-- DATA SHOWN --
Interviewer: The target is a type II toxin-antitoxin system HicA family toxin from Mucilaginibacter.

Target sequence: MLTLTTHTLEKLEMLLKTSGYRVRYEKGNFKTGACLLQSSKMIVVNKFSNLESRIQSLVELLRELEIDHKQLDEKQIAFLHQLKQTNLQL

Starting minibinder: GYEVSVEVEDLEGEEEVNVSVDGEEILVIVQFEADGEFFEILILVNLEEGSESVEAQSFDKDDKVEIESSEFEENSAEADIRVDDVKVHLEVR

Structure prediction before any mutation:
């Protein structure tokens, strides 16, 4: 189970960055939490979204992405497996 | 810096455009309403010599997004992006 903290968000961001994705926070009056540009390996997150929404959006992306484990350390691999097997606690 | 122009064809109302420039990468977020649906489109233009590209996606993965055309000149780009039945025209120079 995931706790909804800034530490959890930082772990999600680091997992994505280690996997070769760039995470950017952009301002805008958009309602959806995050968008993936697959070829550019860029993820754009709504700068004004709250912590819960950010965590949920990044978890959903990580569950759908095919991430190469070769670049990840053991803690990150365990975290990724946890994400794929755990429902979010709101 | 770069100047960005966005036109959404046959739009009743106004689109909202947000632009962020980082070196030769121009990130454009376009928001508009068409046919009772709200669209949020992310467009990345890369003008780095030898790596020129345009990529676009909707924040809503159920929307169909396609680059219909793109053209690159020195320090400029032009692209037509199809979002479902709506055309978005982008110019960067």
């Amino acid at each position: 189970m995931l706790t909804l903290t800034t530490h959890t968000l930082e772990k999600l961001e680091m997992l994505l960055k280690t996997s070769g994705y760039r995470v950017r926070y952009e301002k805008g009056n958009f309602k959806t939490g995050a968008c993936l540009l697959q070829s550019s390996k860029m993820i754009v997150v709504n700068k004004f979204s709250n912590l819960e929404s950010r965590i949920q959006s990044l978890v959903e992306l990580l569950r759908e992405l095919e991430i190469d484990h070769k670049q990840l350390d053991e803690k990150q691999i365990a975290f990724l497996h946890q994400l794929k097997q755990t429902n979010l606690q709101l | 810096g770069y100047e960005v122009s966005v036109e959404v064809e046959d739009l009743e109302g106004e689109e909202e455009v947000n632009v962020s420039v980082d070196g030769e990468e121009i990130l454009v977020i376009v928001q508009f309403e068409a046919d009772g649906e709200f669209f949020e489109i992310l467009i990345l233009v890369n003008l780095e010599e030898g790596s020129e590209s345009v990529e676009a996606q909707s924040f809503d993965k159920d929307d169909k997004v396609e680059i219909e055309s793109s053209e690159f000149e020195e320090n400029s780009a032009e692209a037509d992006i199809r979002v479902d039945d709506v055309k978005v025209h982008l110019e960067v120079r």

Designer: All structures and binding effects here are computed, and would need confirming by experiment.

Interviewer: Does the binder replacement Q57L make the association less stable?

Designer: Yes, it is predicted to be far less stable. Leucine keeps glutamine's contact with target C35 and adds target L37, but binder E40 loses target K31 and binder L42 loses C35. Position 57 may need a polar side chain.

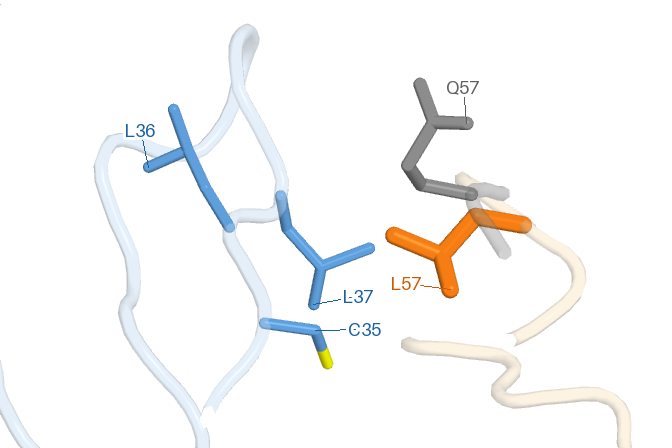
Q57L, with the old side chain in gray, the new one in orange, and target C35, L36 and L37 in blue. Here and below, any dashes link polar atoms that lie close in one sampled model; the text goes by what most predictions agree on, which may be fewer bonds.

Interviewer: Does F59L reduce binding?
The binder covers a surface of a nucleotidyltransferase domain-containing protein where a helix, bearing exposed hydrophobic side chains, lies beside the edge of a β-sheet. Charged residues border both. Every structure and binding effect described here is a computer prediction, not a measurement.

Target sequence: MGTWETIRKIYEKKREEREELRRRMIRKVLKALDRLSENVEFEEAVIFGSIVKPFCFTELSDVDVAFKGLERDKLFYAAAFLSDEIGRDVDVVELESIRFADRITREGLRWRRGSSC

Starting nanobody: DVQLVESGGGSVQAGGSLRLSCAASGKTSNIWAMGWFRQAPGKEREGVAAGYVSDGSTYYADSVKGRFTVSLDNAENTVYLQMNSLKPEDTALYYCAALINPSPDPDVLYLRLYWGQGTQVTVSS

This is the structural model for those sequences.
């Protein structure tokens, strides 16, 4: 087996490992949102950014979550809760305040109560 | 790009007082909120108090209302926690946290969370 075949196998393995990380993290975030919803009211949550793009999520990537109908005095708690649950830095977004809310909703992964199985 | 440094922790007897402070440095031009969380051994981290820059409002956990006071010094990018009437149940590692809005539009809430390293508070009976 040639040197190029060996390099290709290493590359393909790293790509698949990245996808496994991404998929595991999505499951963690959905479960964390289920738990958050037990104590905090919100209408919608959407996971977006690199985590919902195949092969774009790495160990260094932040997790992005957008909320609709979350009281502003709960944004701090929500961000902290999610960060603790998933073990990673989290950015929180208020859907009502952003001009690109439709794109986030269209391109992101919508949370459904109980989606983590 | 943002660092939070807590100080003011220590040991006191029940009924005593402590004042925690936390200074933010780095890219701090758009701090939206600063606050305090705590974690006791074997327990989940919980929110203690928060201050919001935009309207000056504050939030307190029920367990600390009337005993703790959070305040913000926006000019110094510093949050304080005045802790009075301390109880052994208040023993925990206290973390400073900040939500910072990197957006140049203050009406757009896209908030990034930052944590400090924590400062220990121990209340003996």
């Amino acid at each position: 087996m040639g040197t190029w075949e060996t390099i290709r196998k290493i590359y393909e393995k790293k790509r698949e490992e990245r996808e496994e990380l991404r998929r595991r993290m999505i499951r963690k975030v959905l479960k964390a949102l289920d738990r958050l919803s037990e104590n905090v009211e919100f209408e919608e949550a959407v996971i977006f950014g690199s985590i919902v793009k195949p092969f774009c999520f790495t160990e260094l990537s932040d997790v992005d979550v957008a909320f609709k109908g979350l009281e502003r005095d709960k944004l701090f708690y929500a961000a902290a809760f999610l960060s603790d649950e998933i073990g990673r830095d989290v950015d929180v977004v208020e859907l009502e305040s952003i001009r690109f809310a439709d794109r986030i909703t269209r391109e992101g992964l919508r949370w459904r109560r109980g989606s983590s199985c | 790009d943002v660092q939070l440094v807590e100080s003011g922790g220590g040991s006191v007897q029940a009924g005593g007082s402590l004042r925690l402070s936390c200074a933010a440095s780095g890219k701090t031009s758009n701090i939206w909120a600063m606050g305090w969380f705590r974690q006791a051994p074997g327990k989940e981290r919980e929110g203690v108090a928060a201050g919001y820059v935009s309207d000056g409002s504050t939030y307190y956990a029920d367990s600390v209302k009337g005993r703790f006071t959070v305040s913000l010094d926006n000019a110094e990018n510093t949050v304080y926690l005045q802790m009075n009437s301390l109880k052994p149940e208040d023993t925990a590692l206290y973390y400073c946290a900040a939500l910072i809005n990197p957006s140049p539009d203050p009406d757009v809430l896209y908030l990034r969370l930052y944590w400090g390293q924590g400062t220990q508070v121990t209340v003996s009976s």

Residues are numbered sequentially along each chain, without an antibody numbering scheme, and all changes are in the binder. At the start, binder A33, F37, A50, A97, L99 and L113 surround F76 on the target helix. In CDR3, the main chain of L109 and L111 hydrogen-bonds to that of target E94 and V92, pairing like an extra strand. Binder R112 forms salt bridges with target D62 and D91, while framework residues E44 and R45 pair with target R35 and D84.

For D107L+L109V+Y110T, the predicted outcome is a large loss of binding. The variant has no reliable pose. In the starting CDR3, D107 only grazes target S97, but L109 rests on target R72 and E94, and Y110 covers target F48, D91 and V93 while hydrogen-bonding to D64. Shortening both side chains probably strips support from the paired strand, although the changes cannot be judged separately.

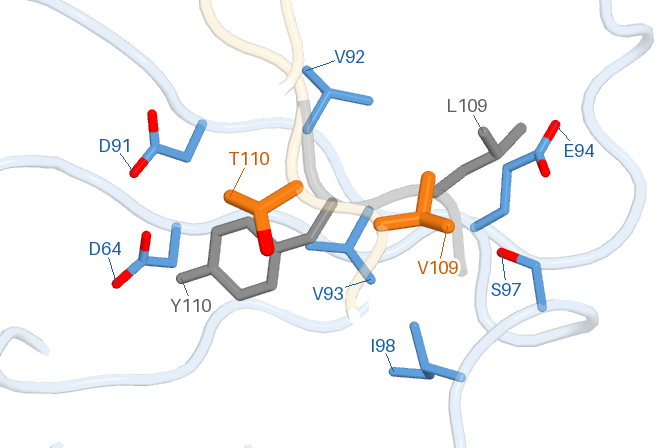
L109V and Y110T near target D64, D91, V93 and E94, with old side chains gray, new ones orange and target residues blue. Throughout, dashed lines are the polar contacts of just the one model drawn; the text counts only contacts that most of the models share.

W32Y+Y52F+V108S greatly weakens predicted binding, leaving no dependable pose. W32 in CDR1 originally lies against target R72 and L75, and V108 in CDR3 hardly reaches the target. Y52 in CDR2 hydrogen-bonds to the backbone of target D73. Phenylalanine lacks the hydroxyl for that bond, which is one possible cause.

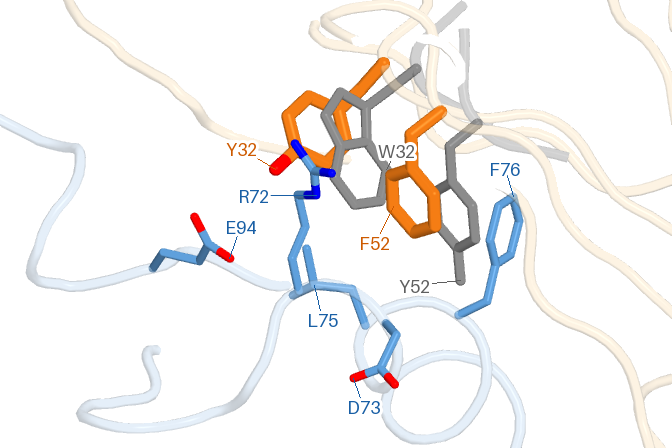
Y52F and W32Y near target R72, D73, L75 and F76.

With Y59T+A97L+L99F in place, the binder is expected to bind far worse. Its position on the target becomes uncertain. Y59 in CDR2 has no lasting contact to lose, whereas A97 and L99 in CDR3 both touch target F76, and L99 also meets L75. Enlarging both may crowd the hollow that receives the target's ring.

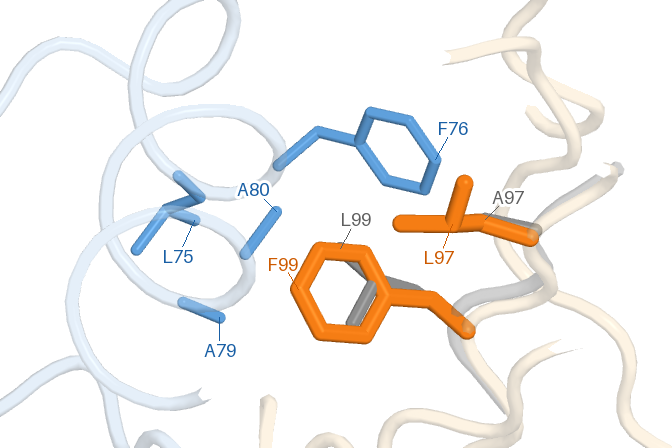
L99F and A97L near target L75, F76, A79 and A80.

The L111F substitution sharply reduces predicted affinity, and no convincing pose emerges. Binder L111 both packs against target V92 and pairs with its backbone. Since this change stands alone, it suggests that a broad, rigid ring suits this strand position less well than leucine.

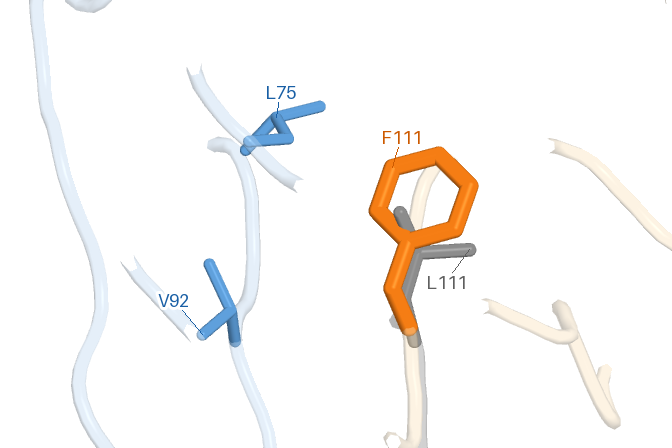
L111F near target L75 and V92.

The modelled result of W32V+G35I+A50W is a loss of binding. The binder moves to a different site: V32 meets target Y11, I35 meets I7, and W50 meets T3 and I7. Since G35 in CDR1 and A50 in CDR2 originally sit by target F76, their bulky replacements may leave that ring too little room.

-- WHAT THE TASK REQUIRES --
The reply should hold only the lines from the beginning of the listing to the line with "Structure prediction before", both ends included, unchanged.

-- WRITTEN ANSWER --
Interviewer: The target is a type II toxin-antitoxin system HicA family toxin from Mucilaginibacter.

Target sequence: MLTLTTHTLEKLEMLLKTSGYRVRYEKGNFKTGACLLQSSKMIVVNKFSNLESRIQSLVELLRELEIDHKQLDEKQIAFLHQLKQTNLQL

Starting minibinder: GYEVSVEVEDLEGEEEVNVSVDGEEILVIVQFEADGEFFEILILVNLEEGSESVEAQSFDKDDKVEIESSEFEENSAEADIRVDDVKVHLEVR

Structure prediction before any mutation:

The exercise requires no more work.